The onset of PSC is insidious, with fatigue, pruritus and elevated LFT's initially. Intermittent bouts of cholangitis and jaundice occur as the strictures progress. The obliterative biliary fibrosis leads ultimately to cirrhosis and liver failure. There is no effective medical treatment; the strictures and stones may be managed with surgery or with percutaneous or endoscopic balloon dilatation and stenting.
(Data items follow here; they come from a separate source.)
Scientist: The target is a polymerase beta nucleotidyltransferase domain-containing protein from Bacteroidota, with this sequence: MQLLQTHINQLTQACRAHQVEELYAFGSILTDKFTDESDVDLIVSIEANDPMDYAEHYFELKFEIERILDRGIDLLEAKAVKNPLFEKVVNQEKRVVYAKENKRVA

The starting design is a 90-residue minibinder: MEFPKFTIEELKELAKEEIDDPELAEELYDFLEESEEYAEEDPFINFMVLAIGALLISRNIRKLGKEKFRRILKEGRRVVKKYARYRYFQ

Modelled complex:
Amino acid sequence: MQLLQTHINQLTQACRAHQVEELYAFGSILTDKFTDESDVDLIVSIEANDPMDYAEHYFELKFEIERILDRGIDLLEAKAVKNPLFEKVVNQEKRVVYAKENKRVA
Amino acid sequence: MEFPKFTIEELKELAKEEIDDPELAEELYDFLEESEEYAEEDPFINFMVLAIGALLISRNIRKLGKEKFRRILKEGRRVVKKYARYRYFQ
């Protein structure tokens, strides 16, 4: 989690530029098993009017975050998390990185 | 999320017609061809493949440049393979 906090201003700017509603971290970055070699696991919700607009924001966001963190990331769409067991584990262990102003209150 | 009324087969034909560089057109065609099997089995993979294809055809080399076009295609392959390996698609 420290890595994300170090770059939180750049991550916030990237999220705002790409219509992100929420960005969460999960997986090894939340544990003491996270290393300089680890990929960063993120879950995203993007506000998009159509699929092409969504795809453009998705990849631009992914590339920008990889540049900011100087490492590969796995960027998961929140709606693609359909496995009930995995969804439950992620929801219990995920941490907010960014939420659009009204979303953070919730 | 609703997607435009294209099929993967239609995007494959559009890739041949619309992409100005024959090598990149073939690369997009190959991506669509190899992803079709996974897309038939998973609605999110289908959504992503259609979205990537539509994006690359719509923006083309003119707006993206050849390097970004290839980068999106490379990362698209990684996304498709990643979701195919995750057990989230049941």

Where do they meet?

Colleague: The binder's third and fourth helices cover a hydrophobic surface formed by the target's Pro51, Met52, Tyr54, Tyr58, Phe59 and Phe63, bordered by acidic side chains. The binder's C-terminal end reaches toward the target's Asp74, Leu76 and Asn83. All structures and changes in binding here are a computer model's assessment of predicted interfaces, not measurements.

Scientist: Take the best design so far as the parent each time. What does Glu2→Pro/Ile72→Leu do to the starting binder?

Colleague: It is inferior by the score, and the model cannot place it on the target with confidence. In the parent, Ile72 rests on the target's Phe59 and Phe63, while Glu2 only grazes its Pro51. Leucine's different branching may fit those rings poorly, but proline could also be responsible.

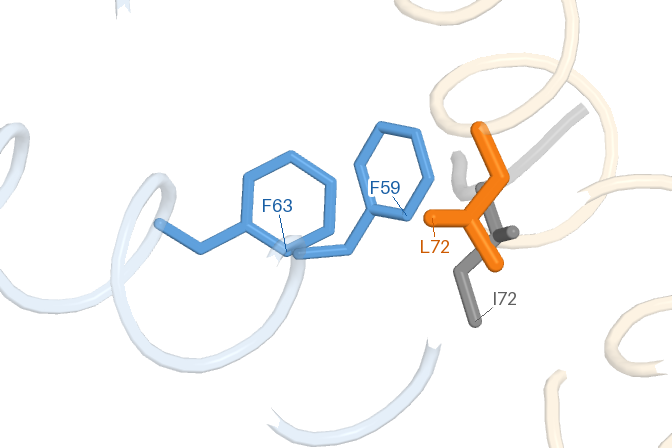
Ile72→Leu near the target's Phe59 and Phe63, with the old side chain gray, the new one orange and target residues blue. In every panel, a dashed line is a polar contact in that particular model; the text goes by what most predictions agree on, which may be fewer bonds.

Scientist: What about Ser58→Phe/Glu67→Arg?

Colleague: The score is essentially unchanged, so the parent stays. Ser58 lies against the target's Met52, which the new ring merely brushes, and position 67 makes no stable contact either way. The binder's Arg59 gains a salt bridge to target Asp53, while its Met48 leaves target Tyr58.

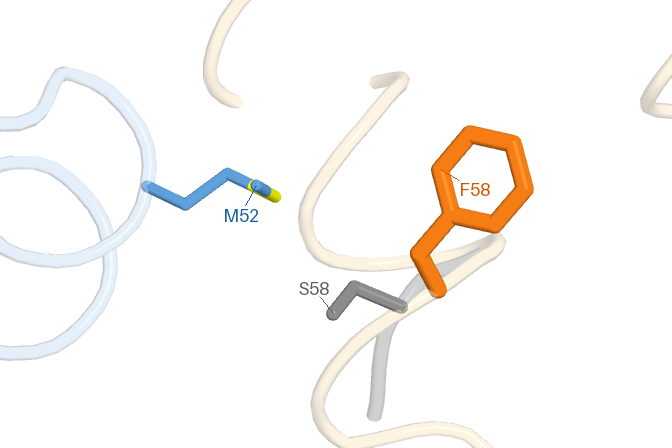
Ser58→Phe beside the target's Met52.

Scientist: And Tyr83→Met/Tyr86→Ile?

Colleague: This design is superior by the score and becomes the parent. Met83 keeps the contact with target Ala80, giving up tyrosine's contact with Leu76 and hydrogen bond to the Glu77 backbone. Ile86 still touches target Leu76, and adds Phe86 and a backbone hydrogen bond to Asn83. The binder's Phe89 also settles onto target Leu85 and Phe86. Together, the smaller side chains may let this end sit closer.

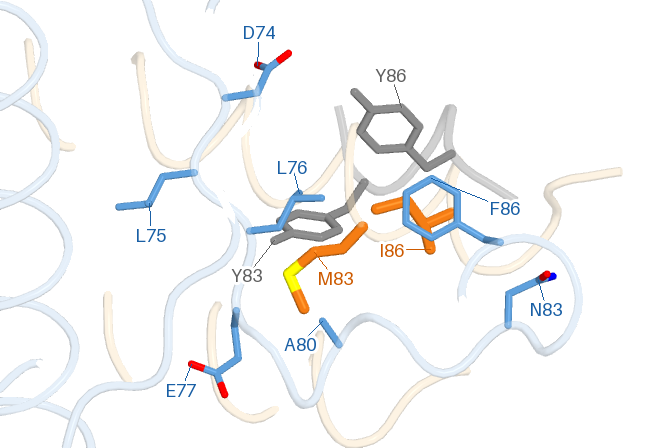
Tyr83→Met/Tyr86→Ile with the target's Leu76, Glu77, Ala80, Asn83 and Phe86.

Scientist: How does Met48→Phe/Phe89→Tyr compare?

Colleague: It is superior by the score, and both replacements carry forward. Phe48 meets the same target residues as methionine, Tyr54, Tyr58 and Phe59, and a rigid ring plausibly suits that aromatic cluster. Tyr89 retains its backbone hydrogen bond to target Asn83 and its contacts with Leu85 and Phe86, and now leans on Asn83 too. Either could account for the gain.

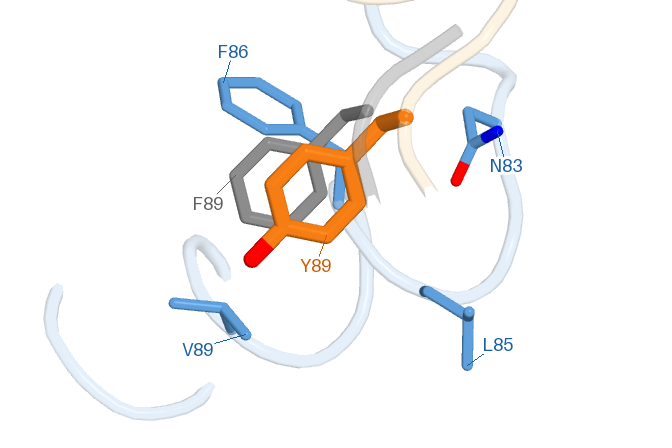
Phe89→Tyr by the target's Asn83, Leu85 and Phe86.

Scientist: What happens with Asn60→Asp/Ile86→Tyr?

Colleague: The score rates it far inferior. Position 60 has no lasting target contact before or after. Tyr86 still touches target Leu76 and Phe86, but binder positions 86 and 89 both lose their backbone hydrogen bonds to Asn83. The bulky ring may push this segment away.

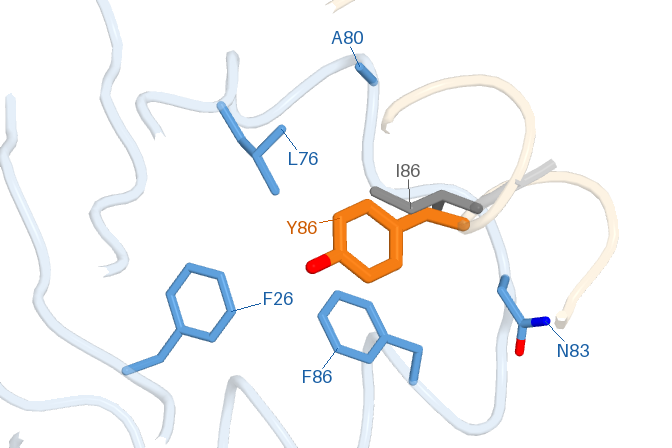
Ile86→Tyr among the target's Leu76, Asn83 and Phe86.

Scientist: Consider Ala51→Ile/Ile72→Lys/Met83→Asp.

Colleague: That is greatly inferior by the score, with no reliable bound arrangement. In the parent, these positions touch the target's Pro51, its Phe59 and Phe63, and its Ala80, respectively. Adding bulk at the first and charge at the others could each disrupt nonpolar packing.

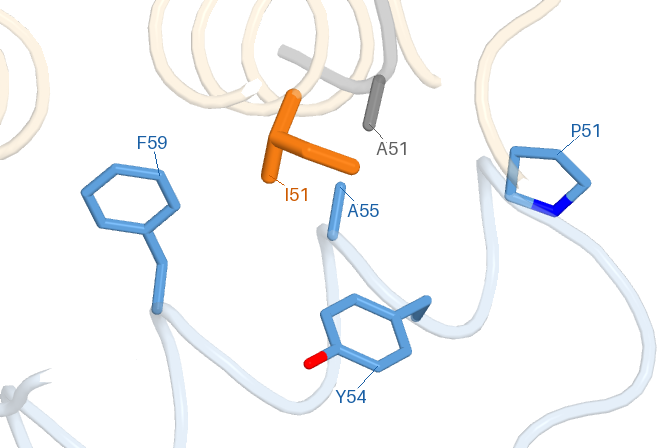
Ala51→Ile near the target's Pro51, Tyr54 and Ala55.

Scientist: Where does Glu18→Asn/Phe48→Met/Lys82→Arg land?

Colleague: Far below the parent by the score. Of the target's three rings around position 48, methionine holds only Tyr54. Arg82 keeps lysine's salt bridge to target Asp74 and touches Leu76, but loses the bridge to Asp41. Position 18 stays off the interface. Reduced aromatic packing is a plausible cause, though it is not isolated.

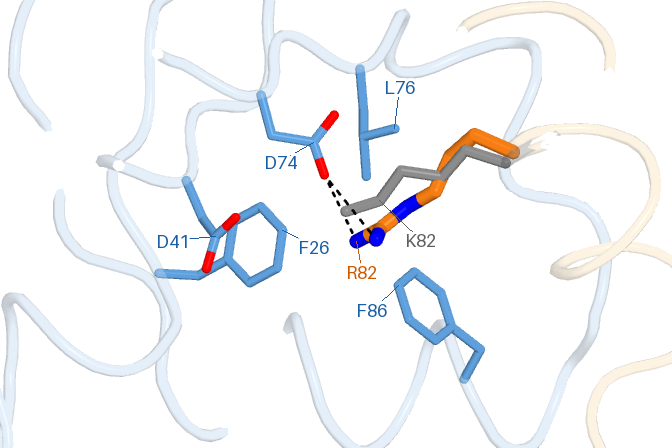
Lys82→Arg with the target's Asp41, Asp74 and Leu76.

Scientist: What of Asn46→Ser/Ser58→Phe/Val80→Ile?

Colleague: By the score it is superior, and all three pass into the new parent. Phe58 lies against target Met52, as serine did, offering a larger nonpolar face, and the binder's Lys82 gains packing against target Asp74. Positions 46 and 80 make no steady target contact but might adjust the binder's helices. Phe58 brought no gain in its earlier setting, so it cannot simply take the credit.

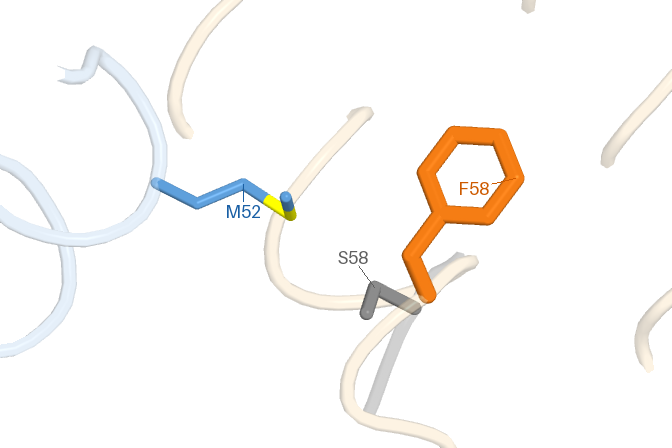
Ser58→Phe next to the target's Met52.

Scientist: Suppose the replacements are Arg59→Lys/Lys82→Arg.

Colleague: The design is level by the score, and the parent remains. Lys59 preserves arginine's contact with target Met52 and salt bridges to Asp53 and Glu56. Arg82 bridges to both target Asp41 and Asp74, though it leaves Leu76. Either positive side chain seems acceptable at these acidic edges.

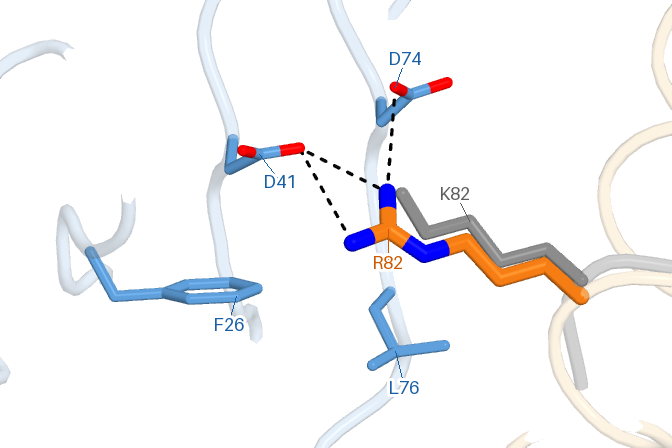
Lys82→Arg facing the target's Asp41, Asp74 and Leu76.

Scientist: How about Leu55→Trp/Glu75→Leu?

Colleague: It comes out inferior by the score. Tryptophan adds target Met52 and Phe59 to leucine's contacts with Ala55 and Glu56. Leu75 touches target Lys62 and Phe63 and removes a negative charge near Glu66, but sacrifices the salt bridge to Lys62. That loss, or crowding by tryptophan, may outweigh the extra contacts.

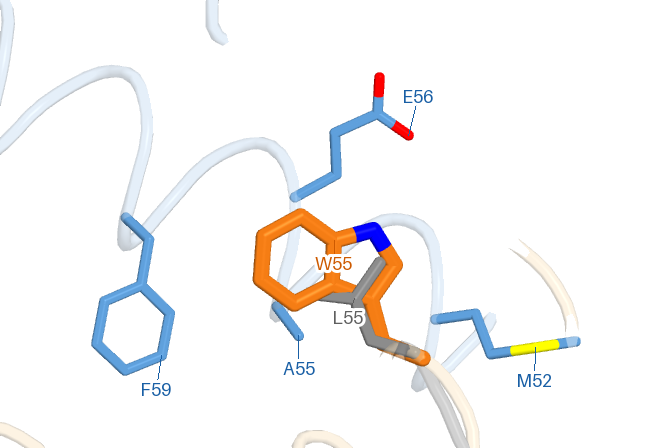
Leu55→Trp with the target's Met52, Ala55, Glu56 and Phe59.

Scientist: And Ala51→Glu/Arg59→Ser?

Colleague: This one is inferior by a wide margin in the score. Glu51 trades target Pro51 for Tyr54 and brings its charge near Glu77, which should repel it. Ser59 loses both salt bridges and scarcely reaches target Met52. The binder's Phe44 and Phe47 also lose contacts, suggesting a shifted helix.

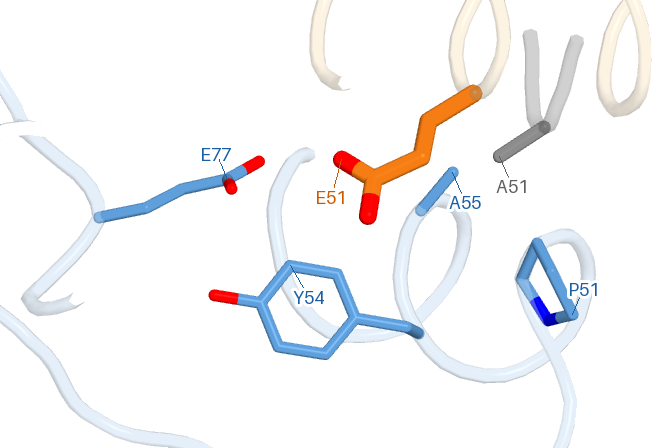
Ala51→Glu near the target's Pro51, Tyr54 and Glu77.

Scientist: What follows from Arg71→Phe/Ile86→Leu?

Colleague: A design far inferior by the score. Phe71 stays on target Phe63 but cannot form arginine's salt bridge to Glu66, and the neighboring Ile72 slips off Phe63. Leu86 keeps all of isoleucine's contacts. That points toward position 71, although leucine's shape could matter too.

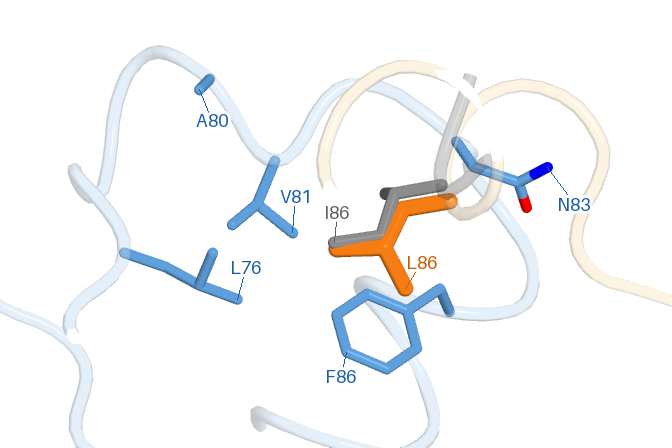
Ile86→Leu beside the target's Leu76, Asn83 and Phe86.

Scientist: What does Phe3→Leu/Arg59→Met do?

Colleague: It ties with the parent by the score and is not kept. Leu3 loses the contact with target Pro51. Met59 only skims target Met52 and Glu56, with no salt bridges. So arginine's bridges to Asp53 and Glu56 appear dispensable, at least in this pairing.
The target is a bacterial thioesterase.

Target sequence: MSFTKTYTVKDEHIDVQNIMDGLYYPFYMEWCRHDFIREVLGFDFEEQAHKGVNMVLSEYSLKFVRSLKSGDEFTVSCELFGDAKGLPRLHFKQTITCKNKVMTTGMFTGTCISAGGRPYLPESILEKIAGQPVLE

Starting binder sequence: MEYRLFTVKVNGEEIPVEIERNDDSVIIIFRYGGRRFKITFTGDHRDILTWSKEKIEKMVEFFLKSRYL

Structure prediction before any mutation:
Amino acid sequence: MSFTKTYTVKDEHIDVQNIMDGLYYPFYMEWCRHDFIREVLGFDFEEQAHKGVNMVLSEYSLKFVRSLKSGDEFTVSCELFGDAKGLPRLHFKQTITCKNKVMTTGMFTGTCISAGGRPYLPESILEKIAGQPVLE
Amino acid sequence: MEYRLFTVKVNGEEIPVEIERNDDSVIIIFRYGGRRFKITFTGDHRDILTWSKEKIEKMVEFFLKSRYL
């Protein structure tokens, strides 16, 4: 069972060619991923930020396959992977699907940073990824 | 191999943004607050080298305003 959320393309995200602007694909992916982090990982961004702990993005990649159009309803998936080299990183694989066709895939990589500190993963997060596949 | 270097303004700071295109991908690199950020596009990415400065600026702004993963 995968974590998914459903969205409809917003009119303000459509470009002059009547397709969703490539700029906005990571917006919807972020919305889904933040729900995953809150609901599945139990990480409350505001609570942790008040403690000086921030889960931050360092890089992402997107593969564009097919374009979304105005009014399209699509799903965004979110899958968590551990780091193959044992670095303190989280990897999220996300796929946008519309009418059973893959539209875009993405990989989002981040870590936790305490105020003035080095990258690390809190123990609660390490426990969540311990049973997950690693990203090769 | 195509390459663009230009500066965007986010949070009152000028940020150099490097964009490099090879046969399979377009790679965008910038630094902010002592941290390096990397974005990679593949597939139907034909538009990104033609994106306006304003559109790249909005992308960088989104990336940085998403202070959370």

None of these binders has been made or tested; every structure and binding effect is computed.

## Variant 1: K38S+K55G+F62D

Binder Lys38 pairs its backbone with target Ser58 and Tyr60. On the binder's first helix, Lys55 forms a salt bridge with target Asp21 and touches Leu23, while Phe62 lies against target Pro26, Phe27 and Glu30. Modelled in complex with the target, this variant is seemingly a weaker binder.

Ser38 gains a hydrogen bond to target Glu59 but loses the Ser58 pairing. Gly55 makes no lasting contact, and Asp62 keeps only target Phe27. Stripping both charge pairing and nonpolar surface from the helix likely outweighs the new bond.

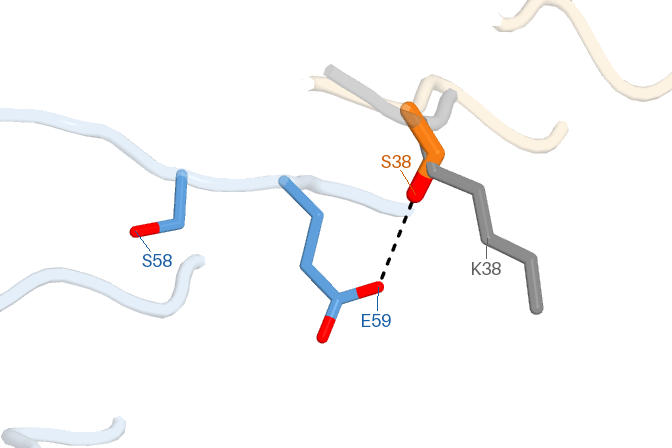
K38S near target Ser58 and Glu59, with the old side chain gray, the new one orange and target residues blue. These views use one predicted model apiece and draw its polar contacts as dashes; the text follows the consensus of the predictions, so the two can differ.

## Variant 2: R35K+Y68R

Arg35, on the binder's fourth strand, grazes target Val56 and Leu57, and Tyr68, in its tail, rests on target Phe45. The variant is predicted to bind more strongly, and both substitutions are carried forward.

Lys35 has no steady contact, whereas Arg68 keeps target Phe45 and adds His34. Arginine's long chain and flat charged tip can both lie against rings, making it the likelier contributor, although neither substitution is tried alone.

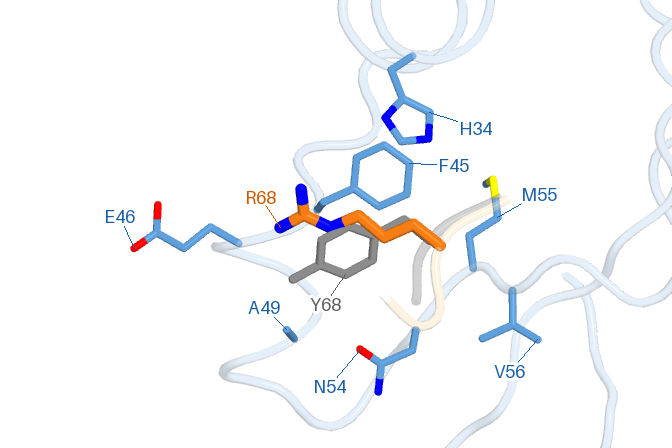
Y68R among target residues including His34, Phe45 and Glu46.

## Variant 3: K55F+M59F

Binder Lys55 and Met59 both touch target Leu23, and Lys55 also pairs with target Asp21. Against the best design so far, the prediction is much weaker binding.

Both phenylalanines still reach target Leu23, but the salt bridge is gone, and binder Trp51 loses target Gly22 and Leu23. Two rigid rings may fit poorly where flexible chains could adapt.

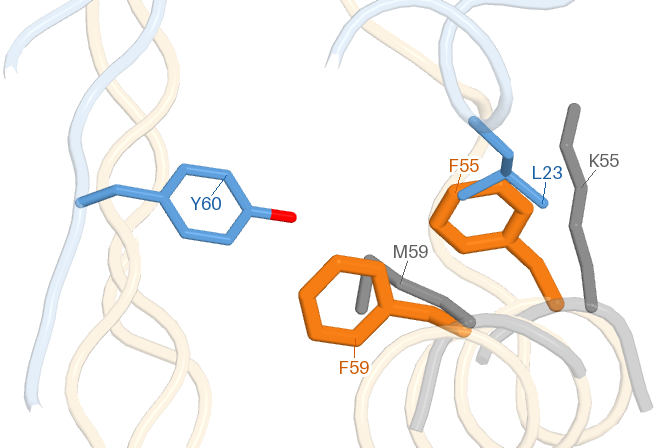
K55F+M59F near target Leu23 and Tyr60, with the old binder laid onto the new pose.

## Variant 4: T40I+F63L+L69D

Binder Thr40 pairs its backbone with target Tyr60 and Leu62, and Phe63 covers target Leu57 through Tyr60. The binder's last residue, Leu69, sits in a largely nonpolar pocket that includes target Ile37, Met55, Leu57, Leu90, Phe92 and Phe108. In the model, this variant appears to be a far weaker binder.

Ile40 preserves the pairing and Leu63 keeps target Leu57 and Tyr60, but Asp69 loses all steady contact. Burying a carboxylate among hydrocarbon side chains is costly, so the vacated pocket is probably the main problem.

Imaging plays a central role in the diagnosis and management of PSC. Direct cholangiography with PTC or ERCP is necessary to confirm the diagnosis, assess severity of disease and look for the complications of stones or tumor. Because the intrahepatic ducts are not uniformly dilated, ERCP may more easily visualize the ducts. MRCP has been shown to evaluate the intrahepatic ducts as well or better than ERCP and is noninvasive. In most cases, the cholangiographic features are characteristic. The bile ducts are markedly irregular with multiple short segment strictures and intermittent areas of dilatation resulting in a "beaded" appearance. Small diverticular-like outpouchings are seen in approximately 25% of patients. Obliteration of the peripheral intrahepatic ducts results in a "pruned" pattern.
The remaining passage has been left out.